We were using prof Jacek Radwan many years of experience researching the MHC genes to design an agent-based model simulating MHC evolution in host-pathogen Red-Queen race. The model implements a simplified mechanism of binding of the pathogenic antigens by the MHC protein-binding region. We simulate each host and pathogen individual with its unique genome. MHC population diversity and individual copy number variations emerge as a result of hosts being selected for pathogen recognition abilities, thus avoiding infection. Also, we used this framework to test how different mating rules may impact MHC diversity if we add sexual selection among hosts.

My job was to participate in the model design, implemented it, run all the required simulations, analyse and interpret the results. The model is written in C++11 and it’s designed to run on cluster computers. The analysis is done using Python scripts.


HOW DIFFERENT LEVELS OF ENVIRONMENTAL PERTURBATION IMPACT THE EVOLUTION OF GENOME SIZE AND ADAPTATION ABILITY IN PROKARYOTES : THEORETICAL MODELLING

The size of the genomes of known free-living prokaryotes varies from ~1.3 mega base-pairs (Mbp) to ~13.0 Mbp, an order of magnitude. I proposed a possible explanation of this variation due to the variability of the physical conditions of the environment. In a stable environment, competition for the resource becomes the main force of selection and smaller (thus energetically cheaper) genomes are favoured. In more variable conditions, larger genomes will dominate, as they have a wider range of response to a less predictable environment.

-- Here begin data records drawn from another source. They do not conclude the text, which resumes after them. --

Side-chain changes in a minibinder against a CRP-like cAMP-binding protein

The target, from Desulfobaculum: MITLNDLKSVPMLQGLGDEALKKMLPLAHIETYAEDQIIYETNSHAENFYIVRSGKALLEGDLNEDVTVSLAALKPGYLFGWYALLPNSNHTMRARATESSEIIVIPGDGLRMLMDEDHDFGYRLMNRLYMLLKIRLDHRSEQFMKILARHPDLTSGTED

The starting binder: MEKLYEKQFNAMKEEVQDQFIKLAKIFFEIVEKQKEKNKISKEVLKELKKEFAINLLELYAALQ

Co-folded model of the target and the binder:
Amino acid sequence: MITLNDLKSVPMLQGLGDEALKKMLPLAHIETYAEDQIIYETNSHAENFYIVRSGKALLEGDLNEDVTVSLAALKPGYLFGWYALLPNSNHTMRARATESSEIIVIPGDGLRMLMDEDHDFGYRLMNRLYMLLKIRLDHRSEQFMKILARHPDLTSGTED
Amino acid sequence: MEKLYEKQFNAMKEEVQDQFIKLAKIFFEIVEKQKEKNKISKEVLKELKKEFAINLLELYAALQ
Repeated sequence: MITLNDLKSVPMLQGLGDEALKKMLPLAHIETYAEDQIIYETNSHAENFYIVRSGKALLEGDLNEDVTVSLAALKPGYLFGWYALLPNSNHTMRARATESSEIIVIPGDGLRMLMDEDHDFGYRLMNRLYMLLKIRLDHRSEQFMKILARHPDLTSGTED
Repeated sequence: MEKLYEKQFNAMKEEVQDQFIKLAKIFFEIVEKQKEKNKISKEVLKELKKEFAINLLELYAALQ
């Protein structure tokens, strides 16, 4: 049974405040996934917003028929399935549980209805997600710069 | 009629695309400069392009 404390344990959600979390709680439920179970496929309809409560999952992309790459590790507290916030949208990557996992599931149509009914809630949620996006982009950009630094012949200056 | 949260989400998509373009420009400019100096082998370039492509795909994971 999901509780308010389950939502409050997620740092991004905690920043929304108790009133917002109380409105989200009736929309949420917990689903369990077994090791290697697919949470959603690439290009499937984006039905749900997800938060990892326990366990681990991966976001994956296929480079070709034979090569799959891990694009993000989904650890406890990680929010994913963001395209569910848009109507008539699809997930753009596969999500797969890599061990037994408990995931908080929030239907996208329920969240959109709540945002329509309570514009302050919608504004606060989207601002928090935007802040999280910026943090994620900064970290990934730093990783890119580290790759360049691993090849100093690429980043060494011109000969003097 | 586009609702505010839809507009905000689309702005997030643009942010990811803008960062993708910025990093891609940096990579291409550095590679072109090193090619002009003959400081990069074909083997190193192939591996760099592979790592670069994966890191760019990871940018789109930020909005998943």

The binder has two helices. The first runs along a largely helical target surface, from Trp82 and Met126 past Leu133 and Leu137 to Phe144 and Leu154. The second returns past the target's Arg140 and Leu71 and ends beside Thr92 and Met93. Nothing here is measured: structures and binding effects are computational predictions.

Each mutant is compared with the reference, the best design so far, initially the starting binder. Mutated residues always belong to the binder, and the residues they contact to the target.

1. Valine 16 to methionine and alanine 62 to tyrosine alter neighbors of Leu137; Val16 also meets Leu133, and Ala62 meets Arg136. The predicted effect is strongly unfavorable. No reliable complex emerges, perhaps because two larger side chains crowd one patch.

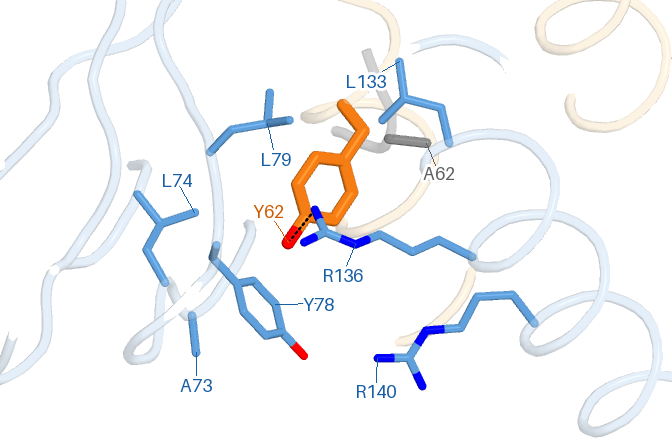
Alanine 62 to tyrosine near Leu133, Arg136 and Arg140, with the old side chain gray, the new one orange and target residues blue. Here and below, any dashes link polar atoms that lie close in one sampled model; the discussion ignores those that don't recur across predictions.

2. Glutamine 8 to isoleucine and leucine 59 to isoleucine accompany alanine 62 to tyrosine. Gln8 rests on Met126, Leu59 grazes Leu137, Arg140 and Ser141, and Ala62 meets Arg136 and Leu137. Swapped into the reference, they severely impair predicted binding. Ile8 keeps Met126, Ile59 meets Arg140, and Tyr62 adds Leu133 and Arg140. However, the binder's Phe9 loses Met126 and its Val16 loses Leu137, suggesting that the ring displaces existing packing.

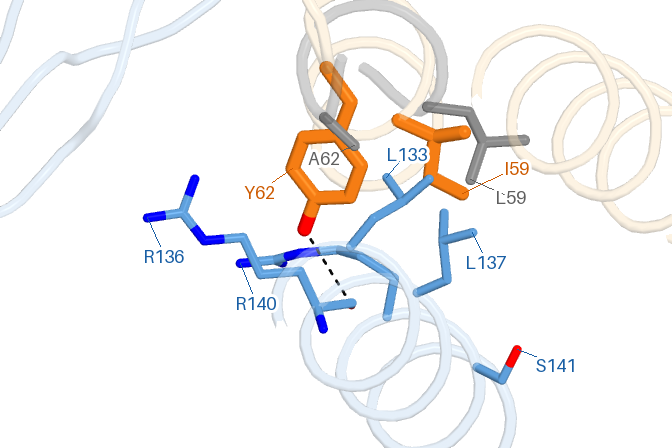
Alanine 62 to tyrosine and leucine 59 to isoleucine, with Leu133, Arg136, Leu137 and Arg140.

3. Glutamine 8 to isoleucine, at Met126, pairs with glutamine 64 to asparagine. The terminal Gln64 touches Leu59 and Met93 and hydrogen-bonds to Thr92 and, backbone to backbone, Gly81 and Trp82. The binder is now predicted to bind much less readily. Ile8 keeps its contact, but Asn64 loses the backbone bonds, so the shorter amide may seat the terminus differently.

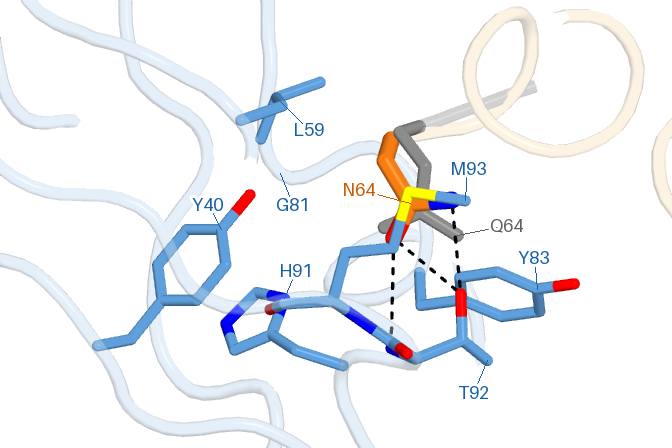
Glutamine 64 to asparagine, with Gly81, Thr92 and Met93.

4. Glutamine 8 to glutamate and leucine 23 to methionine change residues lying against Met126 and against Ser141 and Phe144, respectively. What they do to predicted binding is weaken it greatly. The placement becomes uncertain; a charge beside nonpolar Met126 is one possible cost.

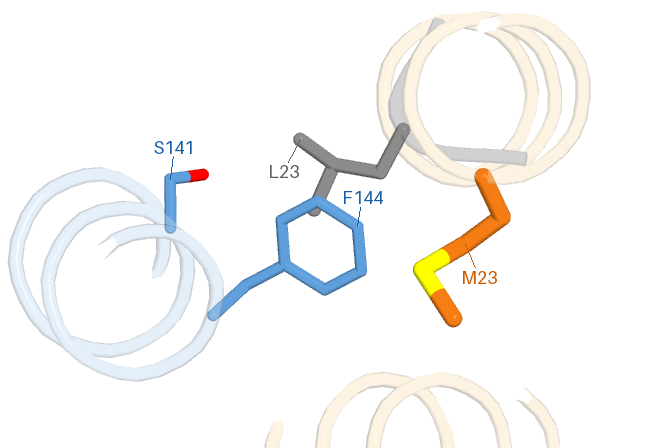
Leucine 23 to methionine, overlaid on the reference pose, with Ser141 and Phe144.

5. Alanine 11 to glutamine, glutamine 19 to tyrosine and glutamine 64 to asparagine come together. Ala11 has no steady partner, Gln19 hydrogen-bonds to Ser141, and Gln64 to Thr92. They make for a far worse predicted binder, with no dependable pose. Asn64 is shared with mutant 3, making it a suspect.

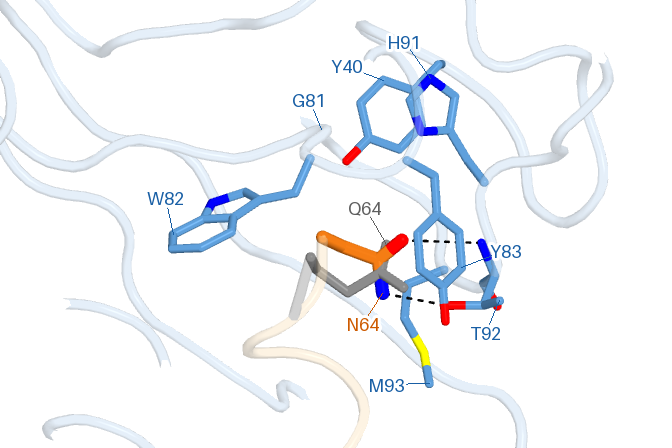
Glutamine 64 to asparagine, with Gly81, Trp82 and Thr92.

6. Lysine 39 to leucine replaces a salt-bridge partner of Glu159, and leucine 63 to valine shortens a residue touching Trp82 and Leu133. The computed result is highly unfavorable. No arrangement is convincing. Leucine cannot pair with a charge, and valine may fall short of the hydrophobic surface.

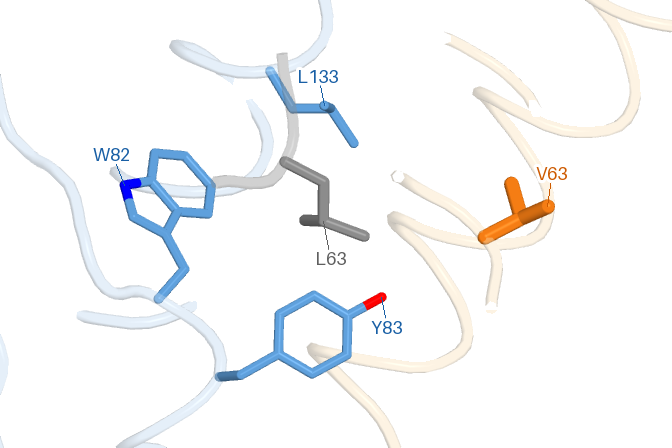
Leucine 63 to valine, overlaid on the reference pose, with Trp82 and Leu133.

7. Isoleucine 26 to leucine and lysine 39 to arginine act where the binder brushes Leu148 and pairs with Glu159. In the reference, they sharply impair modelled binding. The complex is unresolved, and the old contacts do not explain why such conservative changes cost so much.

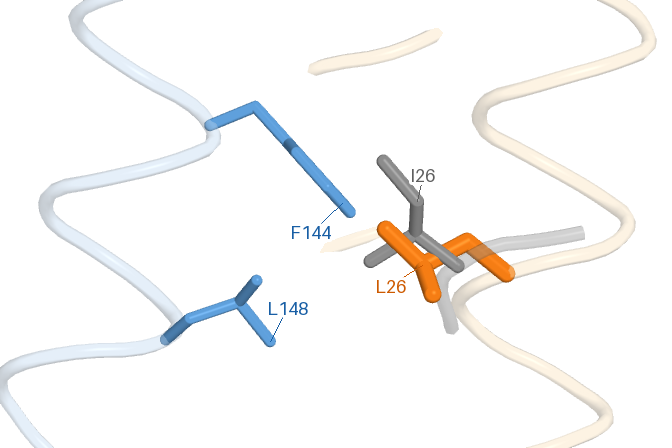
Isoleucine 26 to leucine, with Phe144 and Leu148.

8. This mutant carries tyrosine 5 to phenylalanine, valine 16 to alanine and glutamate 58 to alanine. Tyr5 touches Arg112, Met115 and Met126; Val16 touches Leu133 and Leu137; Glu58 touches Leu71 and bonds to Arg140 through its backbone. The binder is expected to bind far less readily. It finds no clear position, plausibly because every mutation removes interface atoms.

I devolpped an agent-based model of genome evolution in a free-living prokaryotic population. Using the classic Hutchinson niche space model, I defined a gene as a Gaussian function over a corresponding niche dimension. The single cell can have more than one gene along a given dimension, and the envelope of all the corresponding responses is considered a full description of a cell’s phenotype over that dimension. Gene deletion, gene duplication, and modifying mutations are permitted during reproduction, so the number of genes and their phenotypic effect (height and position of the Gaussian envelope) are free to evolve. The surface under the curve of a gene is fixed to prevent ‘supergenes’ from occurring. Change of the environmental conditions is simulated as a bounded random walk with a varying length of the step (a parameter representing the variability of the environment). By employing this approach I can reproduce the phenomenon of genome streamlining in more stable environments (analogical to, e.g. oligotrophic gyre regions of the ocean) and genome complexification in variable environments.

The model is written in C++ and Python is used to analyse the results. This was my Ph.D. thesis completed in prof Thomas Mock’s laboratory of marine microbial genomics.


IMPACT OF PHARMACEUTICALS AND EXOGENIC HORMONES ON LAKE ZOOPLANKTON : LAB EXPERIMENTS IN ECOTOXICOLOGY

The drugs used by humans also have a biological impact on other organism sharing similar biochemical pathways (due to shared evolutionary history). And we’re releasing then into the environment. We tested how hormone melatonin (my M.Sc. project) impacts the diurnal migration and life-history traits of a freshwater crustacean Daphnia magna (water flea). I also took part in investigating how antidepressant drugs impact freshwater fish anti-predatory behaviour.

I took part in the design of the experiments and later set them up. I developed an experimental setup that allowed for night time surveillance of animals using IR light invisible to them. Part of my studies under prof Joanna Pijanowska.